Requirement: Please filter the entries and return only the lines that include "design".

Recorded data
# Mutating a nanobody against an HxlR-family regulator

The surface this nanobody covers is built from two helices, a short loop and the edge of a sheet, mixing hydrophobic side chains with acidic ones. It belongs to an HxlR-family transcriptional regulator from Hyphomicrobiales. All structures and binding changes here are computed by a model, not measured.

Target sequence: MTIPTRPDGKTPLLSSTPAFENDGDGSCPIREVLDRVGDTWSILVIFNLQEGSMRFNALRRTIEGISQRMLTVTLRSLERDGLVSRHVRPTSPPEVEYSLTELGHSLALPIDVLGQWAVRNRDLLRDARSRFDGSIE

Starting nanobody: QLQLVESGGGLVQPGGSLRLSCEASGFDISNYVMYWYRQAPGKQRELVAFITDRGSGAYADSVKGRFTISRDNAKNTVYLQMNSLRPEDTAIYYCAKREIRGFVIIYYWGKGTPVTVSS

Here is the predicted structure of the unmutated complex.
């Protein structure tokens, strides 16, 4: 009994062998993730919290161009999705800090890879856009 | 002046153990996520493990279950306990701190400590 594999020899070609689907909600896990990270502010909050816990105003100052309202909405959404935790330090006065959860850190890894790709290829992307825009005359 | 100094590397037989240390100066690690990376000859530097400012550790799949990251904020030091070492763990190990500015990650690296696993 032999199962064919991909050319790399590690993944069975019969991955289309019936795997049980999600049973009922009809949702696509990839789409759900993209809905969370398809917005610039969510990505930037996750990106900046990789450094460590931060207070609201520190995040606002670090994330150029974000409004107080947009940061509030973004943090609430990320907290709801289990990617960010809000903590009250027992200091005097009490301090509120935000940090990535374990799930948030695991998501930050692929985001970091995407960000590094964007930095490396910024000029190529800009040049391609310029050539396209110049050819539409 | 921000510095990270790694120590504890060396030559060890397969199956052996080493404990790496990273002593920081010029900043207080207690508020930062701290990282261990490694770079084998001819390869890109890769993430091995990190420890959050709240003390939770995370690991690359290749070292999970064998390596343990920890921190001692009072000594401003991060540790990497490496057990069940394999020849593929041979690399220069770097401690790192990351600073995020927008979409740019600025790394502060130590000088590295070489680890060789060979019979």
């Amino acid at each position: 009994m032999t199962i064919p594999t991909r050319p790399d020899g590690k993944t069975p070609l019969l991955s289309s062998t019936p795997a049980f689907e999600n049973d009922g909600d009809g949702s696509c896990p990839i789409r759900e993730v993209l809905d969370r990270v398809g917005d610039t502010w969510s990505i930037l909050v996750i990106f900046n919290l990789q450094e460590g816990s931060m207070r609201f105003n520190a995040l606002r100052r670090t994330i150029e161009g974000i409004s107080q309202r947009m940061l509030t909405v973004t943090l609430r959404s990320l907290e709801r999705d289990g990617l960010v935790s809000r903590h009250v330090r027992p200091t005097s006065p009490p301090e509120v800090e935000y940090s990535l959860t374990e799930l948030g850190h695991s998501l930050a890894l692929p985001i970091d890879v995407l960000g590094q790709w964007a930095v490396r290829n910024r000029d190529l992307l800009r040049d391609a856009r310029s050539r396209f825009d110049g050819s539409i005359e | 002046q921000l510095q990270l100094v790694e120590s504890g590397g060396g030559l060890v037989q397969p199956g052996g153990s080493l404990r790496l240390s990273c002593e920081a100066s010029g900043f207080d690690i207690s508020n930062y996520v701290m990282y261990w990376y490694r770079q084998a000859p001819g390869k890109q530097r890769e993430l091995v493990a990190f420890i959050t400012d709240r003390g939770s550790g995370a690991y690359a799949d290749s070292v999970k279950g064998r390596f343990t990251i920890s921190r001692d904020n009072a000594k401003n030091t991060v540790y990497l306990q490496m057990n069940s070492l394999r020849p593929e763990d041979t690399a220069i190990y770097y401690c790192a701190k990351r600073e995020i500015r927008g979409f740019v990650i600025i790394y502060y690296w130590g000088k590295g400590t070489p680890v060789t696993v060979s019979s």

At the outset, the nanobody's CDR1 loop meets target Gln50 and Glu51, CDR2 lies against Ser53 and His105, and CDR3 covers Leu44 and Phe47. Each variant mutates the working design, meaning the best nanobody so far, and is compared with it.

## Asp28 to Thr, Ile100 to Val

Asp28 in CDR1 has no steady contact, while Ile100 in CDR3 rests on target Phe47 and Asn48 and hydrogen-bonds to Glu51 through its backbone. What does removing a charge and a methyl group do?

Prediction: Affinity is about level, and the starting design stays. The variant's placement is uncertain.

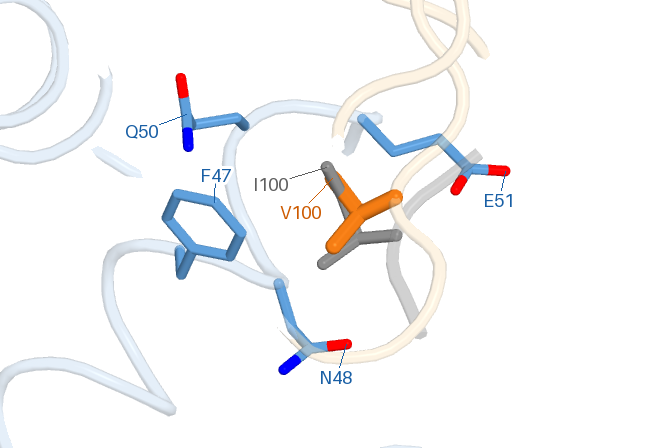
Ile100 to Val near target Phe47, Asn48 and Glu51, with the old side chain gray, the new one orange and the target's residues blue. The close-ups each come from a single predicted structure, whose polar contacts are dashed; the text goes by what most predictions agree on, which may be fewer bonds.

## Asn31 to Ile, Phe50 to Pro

Exercise solution:
At the outset, the nanobody's CDR1 loop meets target Gln50 and Glu51, CDR2 lies against Ser53 and His105, and CDR3 covers Leu44 and Phe47. Each variant mutates the working design, meaning the best nanobody so far, and is compared with it.
Prediction: Affinity is about level, and the starting design stays. The variant's placement is uncertain.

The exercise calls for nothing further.